A more detailed block diagram of using a PLL to clean the clock is shown in Figure 11. You can use the ADF4360-9 as a clock cleaner and add a divide-by-2 on the output. The AD7760 is rated to support 1.1 MHz.

Figure 8. Clock isolation using standard isolators.

The standard clock isolator concept shown in Figure 8 includes:

• A good standard digital isolator like the ADuM250N has a jitter of 70 ps rms. For a 100 dB SNR target, the signal sampling rate is limited to 20 kHz due to clock jitter.

• Optimized clock isolators like the LTM2893 offer low jitter of 30 ps rms. For a 100 dB SNR target, the signal sampling rate is now 50 kHz, providing more bandwidth at full SNR performance.

Figure 9. Implementing clock isolation using an LVDS clock isolator.

• Figure 9: For higher input frequencies, LVDS isolators should be used. The ADN4654 provides 2.6 ps jitter, which is close to the best performance of the ADC. At 100 kHz input, the SNR limit due to clock jitter would be 110 dB.

Figure 10. Clock isolation using an additional PLL to clean up clock jitter.

• Figure 10: Using a PLL to clean up the clock. The ADF4360-9 can help reduce clock jitter.

Figure 11. ADF4360-9 used as a clock purifier.

Therefore, a 1 MSPS SAR ADC such as the LTC2378 cannot be directly supported. In this case, a low jitter trigger can help. It divides the clock by 2.

Figure 12. Flip-flops are used to step down the clock for use with the LTC2378.

Figure 13. Clock generation on the isolated (hot) side.
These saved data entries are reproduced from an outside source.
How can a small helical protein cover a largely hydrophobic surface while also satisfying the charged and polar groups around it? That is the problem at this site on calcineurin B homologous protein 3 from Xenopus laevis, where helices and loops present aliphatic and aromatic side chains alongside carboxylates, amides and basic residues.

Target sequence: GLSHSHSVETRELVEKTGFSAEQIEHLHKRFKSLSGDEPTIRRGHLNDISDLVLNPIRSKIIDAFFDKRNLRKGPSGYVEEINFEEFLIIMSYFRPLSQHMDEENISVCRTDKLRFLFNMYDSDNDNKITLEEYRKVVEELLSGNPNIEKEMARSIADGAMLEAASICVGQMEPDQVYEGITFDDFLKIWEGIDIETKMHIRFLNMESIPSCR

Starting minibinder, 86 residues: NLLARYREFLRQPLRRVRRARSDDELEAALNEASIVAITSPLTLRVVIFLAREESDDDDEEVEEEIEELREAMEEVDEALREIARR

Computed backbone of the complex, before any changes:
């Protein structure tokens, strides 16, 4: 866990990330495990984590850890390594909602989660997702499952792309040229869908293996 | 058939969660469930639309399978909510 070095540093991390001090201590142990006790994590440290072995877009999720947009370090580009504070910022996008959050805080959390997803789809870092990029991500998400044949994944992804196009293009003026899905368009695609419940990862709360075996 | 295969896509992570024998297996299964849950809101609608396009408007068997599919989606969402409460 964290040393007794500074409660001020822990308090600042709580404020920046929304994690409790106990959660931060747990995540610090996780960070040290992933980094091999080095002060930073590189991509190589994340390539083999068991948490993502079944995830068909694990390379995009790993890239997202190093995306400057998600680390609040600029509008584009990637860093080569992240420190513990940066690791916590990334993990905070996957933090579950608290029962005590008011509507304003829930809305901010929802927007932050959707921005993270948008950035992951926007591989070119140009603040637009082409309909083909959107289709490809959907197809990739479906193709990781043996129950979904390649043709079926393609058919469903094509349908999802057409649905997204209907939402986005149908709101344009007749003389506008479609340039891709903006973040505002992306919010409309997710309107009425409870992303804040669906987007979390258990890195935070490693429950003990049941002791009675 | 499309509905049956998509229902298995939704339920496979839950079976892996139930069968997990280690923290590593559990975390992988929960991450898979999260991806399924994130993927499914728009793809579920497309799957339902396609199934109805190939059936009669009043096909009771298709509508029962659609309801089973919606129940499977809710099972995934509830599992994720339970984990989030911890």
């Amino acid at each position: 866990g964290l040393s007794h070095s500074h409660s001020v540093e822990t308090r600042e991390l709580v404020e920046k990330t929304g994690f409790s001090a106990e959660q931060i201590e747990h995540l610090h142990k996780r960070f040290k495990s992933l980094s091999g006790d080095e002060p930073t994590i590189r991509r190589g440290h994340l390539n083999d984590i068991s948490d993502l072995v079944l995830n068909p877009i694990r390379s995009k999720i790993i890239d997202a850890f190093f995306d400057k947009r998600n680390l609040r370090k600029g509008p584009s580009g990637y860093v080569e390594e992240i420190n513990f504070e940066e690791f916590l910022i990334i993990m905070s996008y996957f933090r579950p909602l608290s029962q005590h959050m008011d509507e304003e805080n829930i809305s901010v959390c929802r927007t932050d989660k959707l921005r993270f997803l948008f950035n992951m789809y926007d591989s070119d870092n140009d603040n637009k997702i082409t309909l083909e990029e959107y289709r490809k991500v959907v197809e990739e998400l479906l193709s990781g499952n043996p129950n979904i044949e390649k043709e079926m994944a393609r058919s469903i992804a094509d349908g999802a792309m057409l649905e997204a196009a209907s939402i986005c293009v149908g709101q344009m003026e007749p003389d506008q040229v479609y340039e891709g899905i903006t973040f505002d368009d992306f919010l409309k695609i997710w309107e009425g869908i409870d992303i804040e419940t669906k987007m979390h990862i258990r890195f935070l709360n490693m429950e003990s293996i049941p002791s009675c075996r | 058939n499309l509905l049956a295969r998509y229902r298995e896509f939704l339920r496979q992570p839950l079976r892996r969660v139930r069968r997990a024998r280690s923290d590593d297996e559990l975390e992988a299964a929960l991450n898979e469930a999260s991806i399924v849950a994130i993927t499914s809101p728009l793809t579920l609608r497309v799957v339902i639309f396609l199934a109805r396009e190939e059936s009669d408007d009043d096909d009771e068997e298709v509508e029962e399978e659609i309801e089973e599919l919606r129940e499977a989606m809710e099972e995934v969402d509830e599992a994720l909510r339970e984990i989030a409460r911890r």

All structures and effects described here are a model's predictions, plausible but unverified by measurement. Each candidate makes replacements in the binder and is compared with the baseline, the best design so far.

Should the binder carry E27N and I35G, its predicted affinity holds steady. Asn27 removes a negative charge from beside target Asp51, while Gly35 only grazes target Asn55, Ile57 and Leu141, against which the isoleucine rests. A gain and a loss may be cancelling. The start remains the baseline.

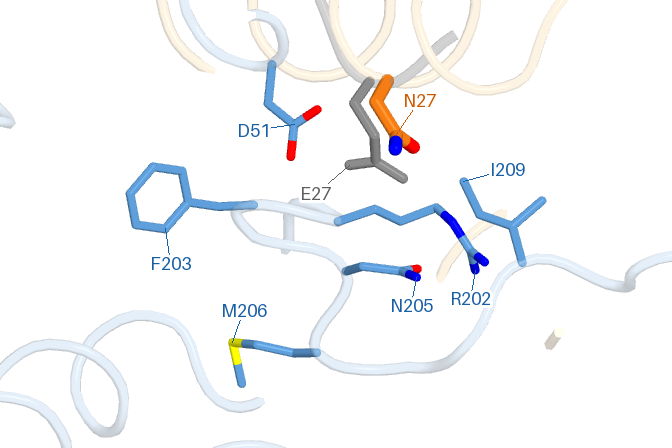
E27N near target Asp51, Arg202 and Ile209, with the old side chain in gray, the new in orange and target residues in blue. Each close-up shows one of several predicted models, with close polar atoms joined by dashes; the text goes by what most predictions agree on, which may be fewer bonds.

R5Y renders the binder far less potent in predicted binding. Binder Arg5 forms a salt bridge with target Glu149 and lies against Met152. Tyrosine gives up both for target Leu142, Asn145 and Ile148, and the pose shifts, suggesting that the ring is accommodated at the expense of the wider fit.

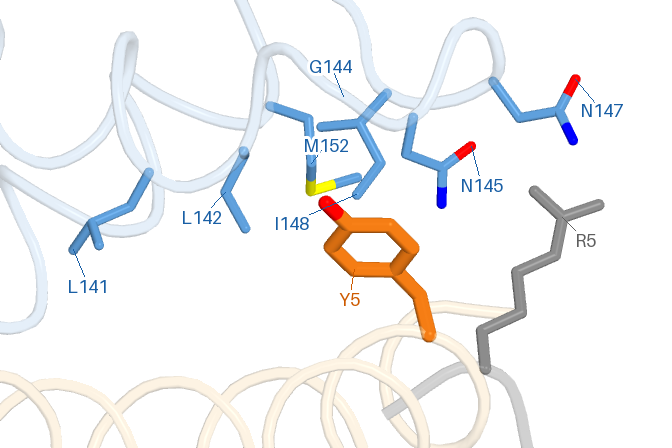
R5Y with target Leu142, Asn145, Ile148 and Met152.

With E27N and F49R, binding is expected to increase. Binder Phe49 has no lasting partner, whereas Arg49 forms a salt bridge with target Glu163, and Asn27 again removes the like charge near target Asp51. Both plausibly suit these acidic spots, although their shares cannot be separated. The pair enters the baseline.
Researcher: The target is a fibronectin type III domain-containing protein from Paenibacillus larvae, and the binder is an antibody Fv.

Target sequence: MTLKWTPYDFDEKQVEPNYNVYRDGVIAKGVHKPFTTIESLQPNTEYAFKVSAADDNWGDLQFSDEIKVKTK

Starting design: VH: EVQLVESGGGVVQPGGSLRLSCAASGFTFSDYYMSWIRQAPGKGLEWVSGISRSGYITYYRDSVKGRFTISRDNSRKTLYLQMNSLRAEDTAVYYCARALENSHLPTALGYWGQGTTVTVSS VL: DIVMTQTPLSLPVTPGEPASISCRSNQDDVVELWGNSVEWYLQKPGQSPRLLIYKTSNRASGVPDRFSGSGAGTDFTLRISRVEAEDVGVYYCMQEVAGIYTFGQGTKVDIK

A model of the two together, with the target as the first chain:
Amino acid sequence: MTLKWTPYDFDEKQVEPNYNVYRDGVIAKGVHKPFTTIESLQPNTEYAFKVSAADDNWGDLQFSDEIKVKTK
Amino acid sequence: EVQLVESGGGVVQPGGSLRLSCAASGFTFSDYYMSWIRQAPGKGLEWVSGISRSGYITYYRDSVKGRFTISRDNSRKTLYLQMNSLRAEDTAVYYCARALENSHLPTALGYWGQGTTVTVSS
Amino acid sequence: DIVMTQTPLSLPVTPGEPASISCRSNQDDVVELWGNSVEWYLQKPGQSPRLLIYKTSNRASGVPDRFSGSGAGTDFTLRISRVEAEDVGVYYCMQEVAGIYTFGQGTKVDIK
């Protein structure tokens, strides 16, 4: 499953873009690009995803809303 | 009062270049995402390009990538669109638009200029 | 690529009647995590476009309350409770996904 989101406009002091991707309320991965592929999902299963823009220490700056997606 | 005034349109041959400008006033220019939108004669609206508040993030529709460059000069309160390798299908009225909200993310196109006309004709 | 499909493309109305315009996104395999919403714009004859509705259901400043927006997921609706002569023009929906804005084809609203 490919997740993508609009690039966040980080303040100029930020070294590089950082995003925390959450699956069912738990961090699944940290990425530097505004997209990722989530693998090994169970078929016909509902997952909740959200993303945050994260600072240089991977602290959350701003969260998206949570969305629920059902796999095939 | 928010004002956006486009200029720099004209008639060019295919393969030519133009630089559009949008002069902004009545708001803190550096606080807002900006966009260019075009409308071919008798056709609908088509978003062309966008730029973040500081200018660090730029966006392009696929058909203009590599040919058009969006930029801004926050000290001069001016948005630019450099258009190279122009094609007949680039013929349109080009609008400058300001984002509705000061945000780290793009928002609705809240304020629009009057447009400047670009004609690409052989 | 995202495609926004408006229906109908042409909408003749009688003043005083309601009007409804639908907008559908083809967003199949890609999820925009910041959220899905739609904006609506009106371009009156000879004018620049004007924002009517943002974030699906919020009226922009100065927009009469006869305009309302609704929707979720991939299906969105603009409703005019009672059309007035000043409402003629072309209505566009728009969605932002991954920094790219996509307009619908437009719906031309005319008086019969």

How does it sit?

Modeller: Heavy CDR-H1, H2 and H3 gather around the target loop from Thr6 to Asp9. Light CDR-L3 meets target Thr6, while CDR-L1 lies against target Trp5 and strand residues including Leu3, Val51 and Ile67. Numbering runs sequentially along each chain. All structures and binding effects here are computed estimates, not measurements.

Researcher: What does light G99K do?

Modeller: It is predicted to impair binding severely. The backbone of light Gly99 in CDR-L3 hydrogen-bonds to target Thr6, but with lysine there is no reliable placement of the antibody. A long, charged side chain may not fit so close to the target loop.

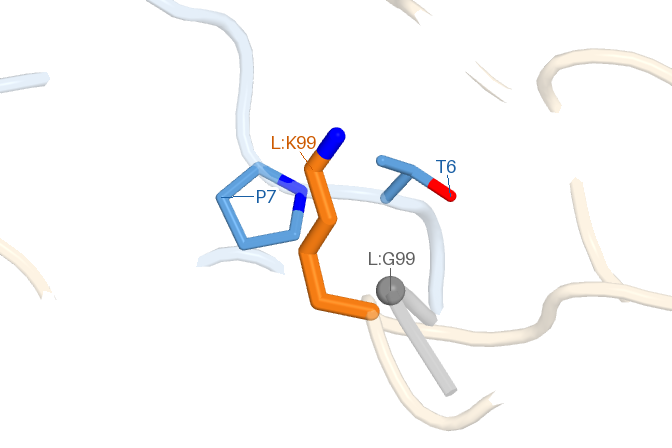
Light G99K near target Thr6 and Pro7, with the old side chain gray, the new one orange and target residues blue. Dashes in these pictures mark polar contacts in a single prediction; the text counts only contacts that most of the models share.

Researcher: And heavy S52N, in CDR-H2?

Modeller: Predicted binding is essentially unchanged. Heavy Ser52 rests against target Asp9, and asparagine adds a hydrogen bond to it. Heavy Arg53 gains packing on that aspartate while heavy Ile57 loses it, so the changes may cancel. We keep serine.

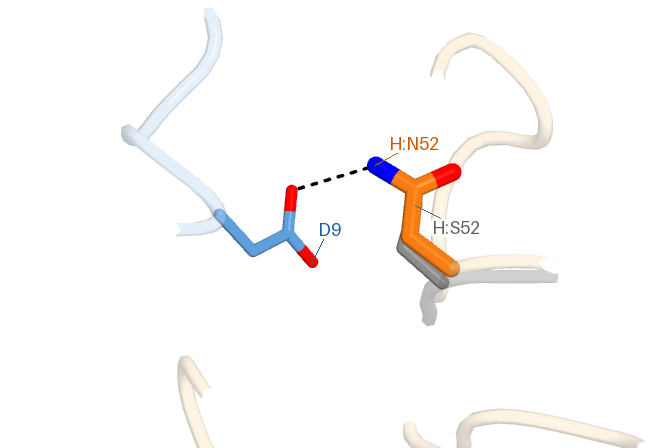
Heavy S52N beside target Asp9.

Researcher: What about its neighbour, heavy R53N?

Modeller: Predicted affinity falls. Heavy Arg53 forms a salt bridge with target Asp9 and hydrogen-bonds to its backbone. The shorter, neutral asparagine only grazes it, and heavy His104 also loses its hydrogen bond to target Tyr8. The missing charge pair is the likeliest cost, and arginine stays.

• Figure 13: Generating the clock locally is another option to obtain a clock with the required jitter performance. Local clock generation makes the clock architecture more complex because it introduces asynchronous clock domains into the system. For example, if two separate isolated ADCs are to be used, the absolute frequencies of the clocks will be different and sample rate conversion must be added to re-match the clocks. For some details on sample rate conversion, see Engineer-to-Engine Note EE-268.

Similar issues with clocking apply to high performance Sigma-Delta ADCs such as the AD7760. Here, the important clock signal is the jitter-free oversampling clock, for example 40 MHz. No additional divider is required in this case.

Isolated high-performance ADCs require careful isolation design and isolation technology selection to achieve high-performance SNR greater than 100 dB. Special attention should be paid to the isolated clock, as the effects of clock jitter can destroy performance. Secondary attention should be paid to the isolated power supply. Simple isolation topologies such as flyback can introduce high EMI transients.

For better performance, a push-pull converter should be used. Data isolation also needs to be considered (although less critical), and available standard components provide good performance with less impact on overall system performance. Introducing these three isolation topics will help designers come up with high-performance isolation system solutions.